- **Records shown**:
┌──
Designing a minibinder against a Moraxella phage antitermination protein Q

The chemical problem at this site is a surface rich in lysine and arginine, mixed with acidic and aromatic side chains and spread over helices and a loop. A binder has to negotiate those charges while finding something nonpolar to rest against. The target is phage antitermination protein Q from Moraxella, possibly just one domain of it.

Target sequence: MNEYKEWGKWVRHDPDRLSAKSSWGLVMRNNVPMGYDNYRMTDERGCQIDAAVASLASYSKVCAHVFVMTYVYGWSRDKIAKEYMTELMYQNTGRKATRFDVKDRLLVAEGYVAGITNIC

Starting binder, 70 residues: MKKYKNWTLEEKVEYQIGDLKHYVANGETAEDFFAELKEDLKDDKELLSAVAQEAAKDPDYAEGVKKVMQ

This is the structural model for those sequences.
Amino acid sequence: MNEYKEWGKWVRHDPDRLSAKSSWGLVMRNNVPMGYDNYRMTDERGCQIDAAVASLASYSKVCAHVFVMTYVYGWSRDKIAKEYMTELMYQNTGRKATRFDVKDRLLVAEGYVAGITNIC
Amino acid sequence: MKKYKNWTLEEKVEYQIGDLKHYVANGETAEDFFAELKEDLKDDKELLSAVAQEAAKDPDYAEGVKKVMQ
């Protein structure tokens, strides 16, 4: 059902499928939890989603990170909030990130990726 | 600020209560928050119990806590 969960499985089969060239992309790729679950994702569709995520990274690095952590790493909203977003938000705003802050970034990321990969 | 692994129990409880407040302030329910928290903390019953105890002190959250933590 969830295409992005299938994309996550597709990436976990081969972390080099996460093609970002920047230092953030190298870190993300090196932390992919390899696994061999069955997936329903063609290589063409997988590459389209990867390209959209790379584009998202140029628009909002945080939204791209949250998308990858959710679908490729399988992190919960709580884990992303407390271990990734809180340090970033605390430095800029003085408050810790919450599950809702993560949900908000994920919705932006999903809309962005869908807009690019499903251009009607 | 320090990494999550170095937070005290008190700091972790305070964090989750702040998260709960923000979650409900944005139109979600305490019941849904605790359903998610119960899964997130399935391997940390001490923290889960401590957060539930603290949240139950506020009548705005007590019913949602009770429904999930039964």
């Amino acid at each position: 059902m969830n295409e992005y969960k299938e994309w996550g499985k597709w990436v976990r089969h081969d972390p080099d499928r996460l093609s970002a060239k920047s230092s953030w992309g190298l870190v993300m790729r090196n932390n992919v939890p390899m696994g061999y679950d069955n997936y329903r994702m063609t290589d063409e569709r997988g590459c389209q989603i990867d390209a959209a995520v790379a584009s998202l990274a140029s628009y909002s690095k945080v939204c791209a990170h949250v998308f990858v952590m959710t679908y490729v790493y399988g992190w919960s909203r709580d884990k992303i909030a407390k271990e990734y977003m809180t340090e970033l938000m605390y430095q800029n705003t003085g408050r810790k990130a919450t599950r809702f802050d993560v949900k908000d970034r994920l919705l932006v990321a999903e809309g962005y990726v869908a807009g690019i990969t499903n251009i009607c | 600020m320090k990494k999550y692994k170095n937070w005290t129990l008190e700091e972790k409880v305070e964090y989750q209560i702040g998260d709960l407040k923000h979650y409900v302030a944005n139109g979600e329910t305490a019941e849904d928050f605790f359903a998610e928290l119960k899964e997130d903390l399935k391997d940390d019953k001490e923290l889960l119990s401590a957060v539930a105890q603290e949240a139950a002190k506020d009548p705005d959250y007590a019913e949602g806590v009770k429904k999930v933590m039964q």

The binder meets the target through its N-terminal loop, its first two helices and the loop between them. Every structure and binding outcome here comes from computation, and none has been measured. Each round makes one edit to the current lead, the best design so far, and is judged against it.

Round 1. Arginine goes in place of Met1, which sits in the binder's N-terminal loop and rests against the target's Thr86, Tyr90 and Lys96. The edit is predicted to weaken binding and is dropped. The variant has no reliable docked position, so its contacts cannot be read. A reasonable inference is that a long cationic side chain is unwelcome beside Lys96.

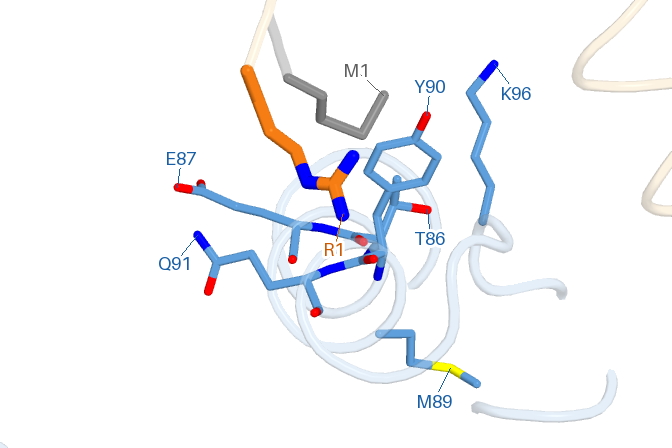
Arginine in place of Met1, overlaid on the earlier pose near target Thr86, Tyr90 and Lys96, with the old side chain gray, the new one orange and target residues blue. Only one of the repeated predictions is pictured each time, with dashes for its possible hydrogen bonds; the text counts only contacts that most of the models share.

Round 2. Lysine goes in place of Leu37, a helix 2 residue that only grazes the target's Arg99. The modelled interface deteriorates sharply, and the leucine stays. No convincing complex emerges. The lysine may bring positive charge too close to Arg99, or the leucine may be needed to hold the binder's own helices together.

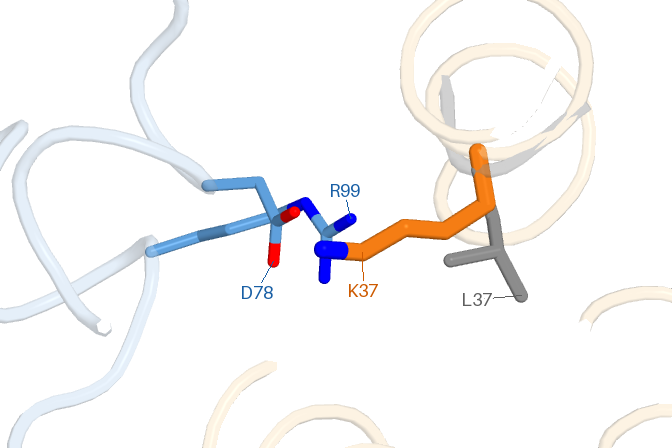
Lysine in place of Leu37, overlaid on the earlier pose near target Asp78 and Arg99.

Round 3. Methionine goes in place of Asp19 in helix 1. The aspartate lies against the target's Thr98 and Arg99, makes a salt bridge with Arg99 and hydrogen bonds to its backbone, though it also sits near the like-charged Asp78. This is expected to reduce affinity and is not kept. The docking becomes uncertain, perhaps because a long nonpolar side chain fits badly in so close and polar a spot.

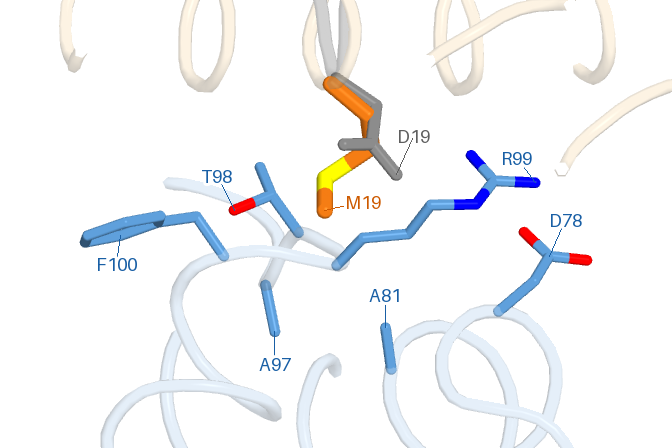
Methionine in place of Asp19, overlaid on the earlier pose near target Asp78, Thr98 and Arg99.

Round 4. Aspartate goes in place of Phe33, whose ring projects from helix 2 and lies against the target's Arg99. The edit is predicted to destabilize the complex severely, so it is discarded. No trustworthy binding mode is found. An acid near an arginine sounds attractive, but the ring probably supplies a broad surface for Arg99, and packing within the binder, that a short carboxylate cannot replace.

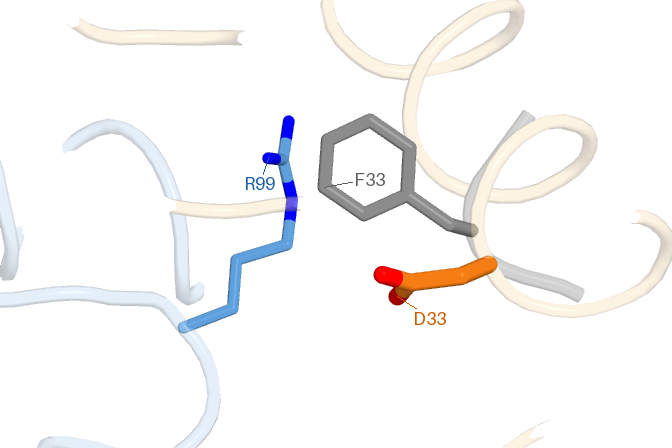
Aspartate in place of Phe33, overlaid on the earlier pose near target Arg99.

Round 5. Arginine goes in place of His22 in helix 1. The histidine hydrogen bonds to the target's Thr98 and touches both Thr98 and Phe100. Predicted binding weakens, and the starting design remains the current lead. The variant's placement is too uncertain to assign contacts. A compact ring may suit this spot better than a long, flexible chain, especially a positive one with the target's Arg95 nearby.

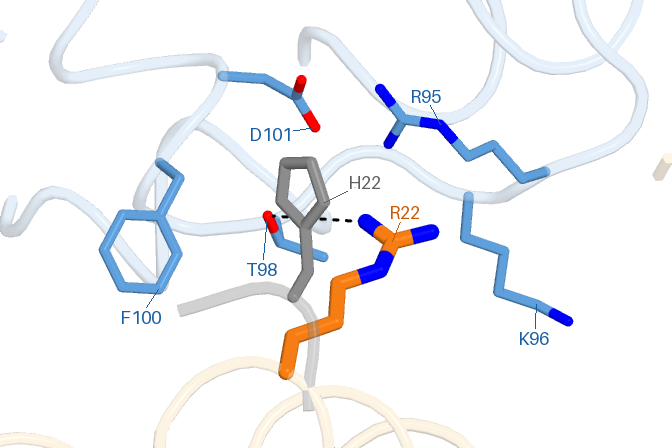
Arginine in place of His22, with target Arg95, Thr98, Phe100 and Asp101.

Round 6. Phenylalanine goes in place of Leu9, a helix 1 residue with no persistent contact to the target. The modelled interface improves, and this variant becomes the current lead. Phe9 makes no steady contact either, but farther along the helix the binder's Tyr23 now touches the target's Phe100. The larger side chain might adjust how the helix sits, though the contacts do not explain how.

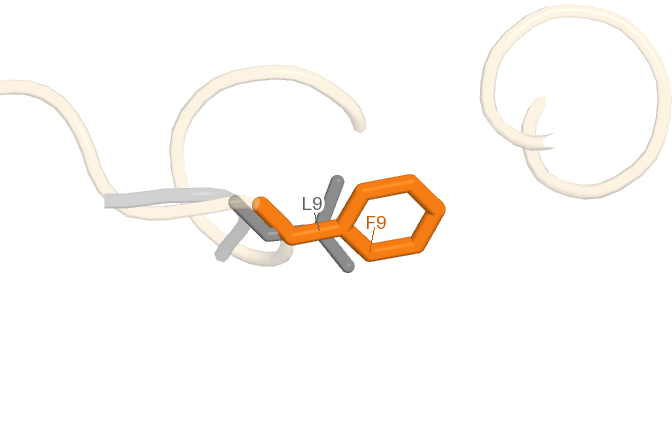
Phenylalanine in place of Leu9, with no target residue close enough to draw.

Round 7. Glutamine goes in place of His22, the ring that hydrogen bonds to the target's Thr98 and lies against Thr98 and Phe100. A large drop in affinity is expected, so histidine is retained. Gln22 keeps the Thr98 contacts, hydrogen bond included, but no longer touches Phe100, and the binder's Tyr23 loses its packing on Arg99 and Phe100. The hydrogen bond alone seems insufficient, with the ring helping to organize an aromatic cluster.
└──
- **Task statement**: Select and copy each line from the data that includes the word "though".

- **Expected output**:
Round 3. Methionine goes in place of Asp19 in helix 1. The aspartate lies against the target's Thr98 and Arg99, makes a salt bridge with Arg99 and hydrogen bonds to its backbone, though it also sits near the like-charged Asp78. This is expected to reduce affinity and is not kept. The docking becomes uncertain, perhaps because a long nonpolar side chain fits badly in so close and polar a spot.
Round 6. Phenylalanine goes in place of Leu9, a helix 1 residue with no persistent contact to the target. The modelled interface improves, and this variant becomes the current lead. Phe9 makes no steady contact either, but farther along the helix the binder's Tyr23 now touches the target's Phe100. The larger side chain might adjust how the helix sits, though the contacts do not explain how.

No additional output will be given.